MARKET EXPECTATIONS TODAY
Australia's GDP report comes out today. The Australian economy grow by 0.3% in Q2 following yesterday's RBA meeting, albeit there are negative risks. Similar to yesterday's move after the RBA, a miss would send the AUD on another negative run lower for at least 100 pips.
The Euro is expected to suffer further from predicted declines in German factory orders and retail sales from the Eurozone. Later, the Canadian trade balance will be released ahead of the Bank of Canada meeting. As Canadian inflation slows, the BOC maintain rates at 5.0% while maintaining a slightly dovish stance, which would be bullish for the USD/CAD.
The day will end with the US ISM Services PMI. In August, they are predicted to slow down even further, from 52.7 points to 52.5 points, the markets are worried about a worse miss. That would put an end to the last vestige of the FED raising rates, which would be negative for the USD.
UPDATE ON FOREX SIGNALS
As US traders returned from the bank holiday weekend and more trades were opened, the volatility increased yesterday.

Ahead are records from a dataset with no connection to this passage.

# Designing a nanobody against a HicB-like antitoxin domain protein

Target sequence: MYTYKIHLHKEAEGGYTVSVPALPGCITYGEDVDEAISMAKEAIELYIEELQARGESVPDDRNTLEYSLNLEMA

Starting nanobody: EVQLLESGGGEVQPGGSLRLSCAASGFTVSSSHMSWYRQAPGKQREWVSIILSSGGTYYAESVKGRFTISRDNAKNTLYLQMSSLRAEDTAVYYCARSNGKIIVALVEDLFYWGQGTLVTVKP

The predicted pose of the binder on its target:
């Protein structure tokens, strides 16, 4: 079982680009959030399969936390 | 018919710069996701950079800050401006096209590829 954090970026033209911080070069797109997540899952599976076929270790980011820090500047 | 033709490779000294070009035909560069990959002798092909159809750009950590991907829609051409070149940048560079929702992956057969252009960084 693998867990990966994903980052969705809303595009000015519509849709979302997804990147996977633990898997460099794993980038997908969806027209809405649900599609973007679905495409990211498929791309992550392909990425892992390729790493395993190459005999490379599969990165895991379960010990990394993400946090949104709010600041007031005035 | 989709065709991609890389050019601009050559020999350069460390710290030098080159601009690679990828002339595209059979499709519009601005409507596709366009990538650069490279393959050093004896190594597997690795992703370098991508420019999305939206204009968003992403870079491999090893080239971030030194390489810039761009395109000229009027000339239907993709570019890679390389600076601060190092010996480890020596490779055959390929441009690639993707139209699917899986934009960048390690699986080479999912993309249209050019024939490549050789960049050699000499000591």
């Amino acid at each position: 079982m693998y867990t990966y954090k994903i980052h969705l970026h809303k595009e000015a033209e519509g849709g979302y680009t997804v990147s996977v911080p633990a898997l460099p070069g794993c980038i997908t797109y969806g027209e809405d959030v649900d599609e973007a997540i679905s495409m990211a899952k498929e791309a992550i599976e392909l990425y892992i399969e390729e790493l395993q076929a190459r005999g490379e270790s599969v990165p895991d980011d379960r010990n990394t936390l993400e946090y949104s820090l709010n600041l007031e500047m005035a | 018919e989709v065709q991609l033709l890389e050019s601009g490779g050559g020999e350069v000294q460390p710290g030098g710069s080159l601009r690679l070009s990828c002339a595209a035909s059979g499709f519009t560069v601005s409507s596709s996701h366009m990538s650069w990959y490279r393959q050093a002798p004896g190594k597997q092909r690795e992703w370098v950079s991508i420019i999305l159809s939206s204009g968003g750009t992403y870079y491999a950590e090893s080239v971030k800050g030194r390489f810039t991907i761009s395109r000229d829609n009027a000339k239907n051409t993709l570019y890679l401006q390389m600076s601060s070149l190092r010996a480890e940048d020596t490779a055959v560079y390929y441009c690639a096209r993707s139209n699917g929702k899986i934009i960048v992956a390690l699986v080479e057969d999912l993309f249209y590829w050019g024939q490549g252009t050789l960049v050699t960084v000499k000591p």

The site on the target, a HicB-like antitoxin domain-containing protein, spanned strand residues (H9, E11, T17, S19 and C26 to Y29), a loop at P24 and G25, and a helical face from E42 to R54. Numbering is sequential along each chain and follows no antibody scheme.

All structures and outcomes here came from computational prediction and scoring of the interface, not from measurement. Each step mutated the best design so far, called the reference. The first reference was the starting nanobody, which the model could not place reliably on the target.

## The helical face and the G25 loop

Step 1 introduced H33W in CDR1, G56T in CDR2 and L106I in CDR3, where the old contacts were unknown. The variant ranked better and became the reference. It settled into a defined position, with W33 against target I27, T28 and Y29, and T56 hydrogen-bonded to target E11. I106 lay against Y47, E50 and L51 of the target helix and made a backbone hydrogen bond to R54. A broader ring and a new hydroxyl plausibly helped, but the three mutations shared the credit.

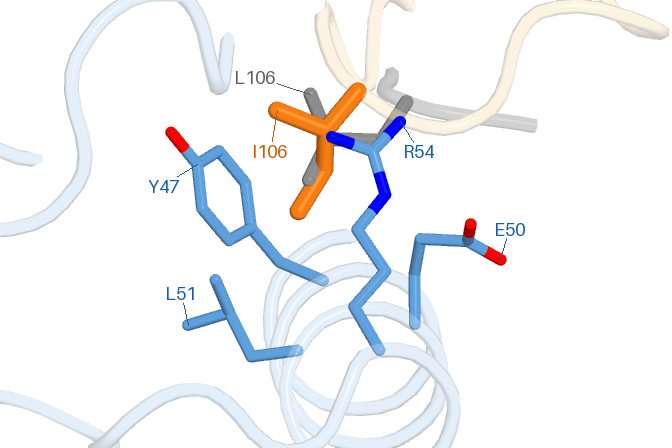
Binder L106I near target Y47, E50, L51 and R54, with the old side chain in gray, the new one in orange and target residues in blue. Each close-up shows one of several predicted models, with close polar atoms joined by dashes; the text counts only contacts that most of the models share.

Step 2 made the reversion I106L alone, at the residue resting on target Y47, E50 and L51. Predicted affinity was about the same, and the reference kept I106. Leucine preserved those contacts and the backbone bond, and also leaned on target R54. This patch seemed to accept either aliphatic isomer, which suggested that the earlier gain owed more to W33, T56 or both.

Since there were a few reversals occurring, there were a total of six trading signals that closed; four of them hit the take and two of them hit the stop loss target.
GOLD BREAKS LESS THAN THE 200 SMA
Gold changed over the past two weeks after being optimistic for August but then turning pessimistic. In the beginning, the cost momentarily fell below $1,900. However, as buyers returned to the market, this negative attitude resulted in a more upbeat forecast for Gold, reaching $1,953 by Friday afternoon. After running, the price has been falling ever since.
On the H4 chart, Gold appears to be moving lower right now after becoming overbought earlier. The 200 SMA (purple), which was breached yesterday by sellers, hence the outlook for Gold bearish.
WTI OIL BOOKING PROFITABLE
A reduction in oil production that will last through the end of the year has been announced by Saudi Arabia. For the months of October, November, and December, lower their daily production to 9 million barrels. Russia to reduce its production too.
Alexander Novak, the deputy prime minister of Russia, stated last week that his country intended to cut its oil production by 300,000 barrels per day. These news have caused the price of crude oil to increase by about $2, reaching a price above $87.50 per barrel, which met the take profit target for our buy Oil signal.
Disclaimer:
The views in this article only represent the author's personal views, and do not constitute investment advice on this platform. This platform does not guarantee the accuracy, completeness and timeliness of the information in the article, and will not be liable for any loss caused by the use of or reliance on the information in the article.